FUCA1 O Plasmídeo de Nickase Dupla (h) consiste num par de plasmídeos combinados, concebidos para a edição de alta especificidade do locus FUCA1 em linhas celulares human. Cada plasmídeo expressa uma nickase Cas9 D10A e um sgRNA distinto que tem como alvo cadeias de ADN opostas dentro de FUCA1. Quando direcionadas para locais adjacentes em cadeias de ADN opostas, as duas nickases geram cortes deslocados numa única cadeia que, em conjunto, produzem uma quebra escalonada de cadeia dupla, exigindo uma atividade coordenada no alvo por parte de ambas as guias. A quebra de ADN resultante é resolvida por vias de reparação celular endógenas, mais frequentemente através da junção de extremidades não homólogas (NHEJ), levando a inserções ou deleções que perturbam a função FUCA1. Ao exigir o envolvimento de dois sgRNA no locus alvo, a abordagem de dupla nickase aumenta a especificidade da edição e fornece uma estratégia CRISPR complementar para aplicações em que se deseja um controlo adicional sobre a precisão do direcionamento.
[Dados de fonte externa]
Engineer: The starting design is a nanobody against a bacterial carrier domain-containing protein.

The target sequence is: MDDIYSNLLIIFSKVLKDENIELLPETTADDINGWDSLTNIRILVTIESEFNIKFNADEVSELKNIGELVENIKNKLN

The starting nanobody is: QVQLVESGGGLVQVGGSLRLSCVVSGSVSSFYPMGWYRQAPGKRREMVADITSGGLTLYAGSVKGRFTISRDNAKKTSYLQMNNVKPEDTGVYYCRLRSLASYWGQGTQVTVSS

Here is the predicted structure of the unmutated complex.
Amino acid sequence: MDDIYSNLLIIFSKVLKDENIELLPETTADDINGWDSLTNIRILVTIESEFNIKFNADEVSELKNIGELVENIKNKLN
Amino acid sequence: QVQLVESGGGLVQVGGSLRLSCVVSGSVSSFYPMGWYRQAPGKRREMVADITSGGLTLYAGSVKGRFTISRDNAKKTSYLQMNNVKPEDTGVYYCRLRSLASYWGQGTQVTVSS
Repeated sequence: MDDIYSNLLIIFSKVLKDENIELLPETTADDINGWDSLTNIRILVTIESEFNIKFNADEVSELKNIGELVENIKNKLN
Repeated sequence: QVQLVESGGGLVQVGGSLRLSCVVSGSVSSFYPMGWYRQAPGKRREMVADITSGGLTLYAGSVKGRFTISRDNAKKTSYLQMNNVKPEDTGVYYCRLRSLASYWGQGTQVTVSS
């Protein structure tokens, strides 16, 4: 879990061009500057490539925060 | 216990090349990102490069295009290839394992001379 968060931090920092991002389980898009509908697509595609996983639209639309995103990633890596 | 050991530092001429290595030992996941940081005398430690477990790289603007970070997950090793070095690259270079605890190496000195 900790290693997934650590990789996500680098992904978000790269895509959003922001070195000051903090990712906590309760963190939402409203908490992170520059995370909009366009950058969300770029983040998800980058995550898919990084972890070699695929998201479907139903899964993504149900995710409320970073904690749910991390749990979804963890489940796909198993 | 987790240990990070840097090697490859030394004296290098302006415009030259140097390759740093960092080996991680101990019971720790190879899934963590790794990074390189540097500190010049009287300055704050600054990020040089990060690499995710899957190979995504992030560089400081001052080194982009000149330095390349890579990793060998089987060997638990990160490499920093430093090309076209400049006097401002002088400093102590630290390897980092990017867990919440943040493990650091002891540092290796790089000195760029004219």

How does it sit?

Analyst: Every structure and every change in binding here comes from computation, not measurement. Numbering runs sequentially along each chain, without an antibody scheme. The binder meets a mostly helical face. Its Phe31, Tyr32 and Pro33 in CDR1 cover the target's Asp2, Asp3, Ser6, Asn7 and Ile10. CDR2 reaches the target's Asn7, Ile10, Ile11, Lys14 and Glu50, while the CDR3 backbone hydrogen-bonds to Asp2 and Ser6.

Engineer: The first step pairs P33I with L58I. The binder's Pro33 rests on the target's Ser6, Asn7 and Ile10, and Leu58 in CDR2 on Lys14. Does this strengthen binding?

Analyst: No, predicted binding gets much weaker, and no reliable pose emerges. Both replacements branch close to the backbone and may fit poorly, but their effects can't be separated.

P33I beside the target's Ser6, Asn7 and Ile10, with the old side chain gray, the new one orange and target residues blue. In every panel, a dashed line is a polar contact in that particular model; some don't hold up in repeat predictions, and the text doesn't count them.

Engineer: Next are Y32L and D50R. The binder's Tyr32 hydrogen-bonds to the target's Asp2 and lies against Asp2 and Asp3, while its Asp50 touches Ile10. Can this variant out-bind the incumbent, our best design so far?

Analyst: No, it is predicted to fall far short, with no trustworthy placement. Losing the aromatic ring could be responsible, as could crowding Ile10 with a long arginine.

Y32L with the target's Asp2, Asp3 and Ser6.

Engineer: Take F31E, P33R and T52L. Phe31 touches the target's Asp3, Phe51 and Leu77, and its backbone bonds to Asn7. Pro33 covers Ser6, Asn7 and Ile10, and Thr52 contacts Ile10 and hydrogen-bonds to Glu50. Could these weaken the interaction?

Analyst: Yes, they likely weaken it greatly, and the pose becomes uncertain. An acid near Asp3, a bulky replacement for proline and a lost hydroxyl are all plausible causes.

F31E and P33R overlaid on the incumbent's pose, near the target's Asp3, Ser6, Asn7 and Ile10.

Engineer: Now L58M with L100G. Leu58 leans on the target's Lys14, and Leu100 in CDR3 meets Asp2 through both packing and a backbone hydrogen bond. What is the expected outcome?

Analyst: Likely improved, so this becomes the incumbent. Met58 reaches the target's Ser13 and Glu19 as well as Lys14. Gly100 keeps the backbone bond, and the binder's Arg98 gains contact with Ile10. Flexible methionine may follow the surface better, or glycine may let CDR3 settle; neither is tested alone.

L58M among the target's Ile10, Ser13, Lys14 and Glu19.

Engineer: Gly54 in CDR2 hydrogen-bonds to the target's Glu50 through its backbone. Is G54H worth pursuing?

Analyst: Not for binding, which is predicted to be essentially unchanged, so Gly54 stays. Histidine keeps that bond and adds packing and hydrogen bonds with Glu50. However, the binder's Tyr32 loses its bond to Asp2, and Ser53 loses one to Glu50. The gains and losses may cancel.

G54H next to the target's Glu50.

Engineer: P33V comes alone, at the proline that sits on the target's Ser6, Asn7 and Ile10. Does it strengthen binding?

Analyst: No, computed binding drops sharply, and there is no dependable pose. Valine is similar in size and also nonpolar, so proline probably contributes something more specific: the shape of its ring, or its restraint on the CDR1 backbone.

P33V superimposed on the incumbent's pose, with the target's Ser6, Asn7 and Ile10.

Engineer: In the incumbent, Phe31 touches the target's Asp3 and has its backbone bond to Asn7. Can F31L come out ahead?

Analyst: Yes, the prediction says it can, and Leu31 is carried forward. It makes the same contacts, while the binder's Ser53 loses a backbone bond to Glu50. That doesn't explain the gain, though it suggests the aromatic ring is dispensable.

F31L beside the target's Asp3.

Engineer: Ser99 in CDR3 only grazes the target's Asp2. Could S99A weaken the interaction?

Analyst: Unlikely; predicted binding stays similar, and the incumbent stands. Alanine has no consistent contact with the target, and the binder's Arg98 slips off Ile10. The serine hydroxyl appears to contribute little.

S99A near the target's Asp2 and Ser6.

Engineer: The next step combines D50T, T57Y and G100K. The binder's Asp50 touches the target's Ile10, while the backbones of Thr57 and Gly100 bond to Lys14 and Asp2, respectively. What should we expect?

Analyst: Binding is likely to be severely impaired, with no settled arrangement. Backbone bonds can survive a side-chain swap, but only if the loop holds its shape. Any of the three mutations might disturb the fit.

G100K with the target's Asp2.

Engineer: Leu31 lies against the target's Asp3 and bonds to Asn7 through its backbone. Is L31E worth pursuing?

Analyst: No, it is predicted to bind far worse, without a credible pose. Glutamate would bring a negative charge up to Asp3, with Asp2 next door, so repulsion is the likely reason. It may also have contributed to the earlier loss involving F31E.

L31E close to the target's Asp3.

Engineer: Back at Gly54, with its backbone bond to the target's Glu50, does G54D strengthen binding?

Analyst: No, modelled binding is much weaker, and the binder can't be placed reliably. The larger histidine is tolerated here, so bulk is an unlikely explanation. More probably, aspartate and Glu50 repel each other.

Para apoiar a identificação eficiente das células editadas, um plasmídeo codifica GFP para visualização fluorescente das populações transfectadas, enquanto o plasmídeo complementar transporta um gene de resistência à puromicina para seleção antibiótica. Em conjunto, estas características apoiam o enriquecimento eficiente das populações co-transfectadas e simplificam a validação dos clones com FUCA1 interrompido.
Apenas para uso em investigação. Não se destina a uso diagnóstico ou terapêutico.